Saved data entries
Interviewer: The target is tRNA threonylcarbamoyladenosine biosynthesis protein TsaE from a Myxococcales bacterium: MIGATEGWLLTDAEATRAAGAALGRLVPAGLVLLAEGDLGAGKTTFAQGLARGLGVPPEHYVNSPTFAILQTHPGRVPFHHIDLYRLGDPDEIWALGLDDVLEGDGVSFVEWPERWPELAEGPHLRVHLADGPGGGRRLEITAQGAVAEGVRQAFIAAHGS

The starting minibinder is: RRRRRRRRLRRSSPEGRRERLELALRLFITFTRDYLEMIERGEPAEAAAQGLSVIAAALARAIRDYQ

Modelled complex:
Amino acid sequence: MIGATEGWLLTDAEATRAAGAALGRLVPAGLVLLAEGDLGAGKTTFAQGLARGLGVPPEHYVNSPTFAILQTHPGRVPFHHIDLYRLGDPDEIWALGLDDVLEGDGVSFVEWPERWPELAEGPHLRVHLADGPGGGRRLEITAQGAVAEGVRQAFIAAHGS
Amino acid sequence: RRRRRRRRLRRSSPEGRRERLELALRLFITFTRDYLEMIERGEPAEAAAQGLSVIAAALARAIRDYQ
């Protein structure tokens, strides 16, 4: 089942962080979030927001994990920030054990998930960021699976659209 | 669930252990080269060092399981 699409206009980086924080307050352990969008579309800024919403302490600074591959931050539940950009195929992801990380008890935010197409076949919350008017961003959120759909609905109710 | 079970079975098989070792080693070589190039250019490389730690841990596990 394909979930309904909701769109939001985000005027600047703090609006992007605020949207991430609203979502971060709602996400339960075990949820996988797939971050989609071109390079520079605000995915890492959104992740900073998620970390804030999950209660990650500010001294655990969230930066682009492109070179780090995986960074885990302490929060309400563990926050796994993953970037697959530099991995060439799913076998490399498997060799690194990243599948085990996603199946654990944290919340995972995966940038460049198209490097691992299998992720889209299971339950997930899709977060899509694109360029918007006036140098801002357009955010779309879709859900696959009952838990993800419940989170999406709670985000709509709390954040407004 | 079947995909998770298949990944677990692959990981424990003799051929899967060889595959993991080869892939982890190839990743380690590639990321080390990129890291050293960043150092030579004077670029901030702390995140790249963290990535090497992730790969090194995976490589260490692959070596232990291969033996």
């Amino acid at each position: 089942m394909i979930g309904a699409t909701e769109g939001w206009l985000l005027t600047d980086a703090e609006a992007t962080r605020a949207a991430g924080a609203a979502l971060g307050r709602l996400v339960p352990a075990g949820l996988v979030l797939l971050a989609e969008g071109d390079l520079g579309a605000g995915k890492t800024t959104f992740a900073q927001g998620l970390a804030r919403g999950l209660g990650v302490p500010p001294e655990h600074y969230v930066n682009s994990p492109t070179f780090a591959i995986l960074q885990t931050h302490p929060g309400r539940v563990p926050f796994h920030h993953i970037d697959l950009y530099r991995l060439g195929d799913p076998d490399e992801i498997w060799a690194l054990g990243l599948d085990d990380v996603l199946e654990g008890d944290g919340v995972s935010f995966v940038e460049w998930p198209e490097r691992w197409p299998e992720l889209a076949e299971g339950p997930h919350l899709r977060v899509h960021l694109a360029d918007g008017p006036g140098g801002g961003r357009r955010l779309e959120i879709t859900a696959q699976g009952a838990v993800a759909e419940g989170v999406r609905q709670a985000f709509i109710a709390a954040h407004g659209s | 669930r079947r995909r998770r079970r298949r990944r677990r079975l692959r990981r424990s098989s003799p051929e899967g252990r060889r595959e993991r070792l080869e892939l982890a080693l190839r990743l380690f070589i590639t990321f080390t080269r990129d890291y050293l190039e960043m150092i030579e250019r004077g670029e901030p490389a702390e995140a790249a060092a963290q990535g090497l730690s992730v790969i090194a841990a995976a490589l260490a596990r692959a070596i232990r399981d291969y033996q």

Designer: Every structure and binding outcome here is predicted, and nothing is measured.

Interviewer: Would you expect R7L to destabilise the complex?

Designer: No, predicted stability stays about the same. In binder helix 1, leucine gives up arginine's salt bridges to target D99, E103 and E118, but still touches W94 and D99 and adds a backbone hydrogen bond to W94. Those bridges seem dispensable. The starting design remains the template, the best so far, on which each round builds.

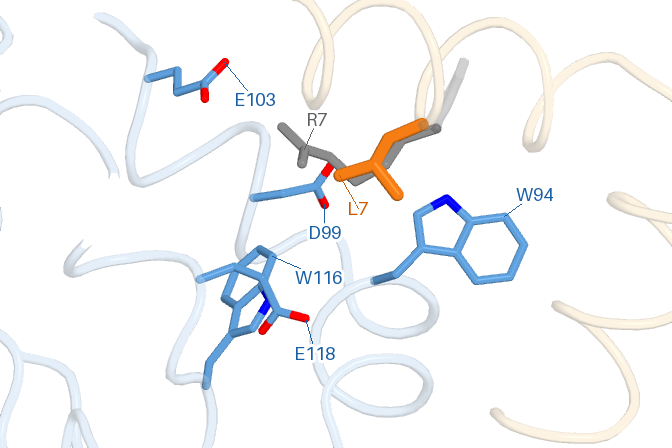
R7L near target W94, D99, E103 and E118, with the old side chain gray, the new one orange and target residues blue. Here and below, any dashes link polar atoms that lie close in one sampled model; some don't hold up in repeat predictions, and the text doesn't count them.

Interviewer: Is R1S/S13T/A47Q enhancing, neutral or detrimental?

→ Aim of the task
Each line in the data that holds the string "sequence" must be returned.

→ Answer for the task
Amino acid sequence: MIGATEGWLLTDAEATRAAGAALGRLVPAGLVLLAEGDLGAGKTTFAQGLARGLGVPPEHYVNSPTFAILQTHPGRVPFHHIDLYRLGDPDEIWALGLDDVLEGDGVSFVEWPERWPELAEGPHLRVHLADGPGGGRRLEITAQGAVAEGVRQAFIAAHGS
Amino acid sequence: RRRRRRRRLRRSSPEGRRERLELALRLFITFTRDYLEMIERGEPAEAAAQGLSVIAAALARAIRDYQ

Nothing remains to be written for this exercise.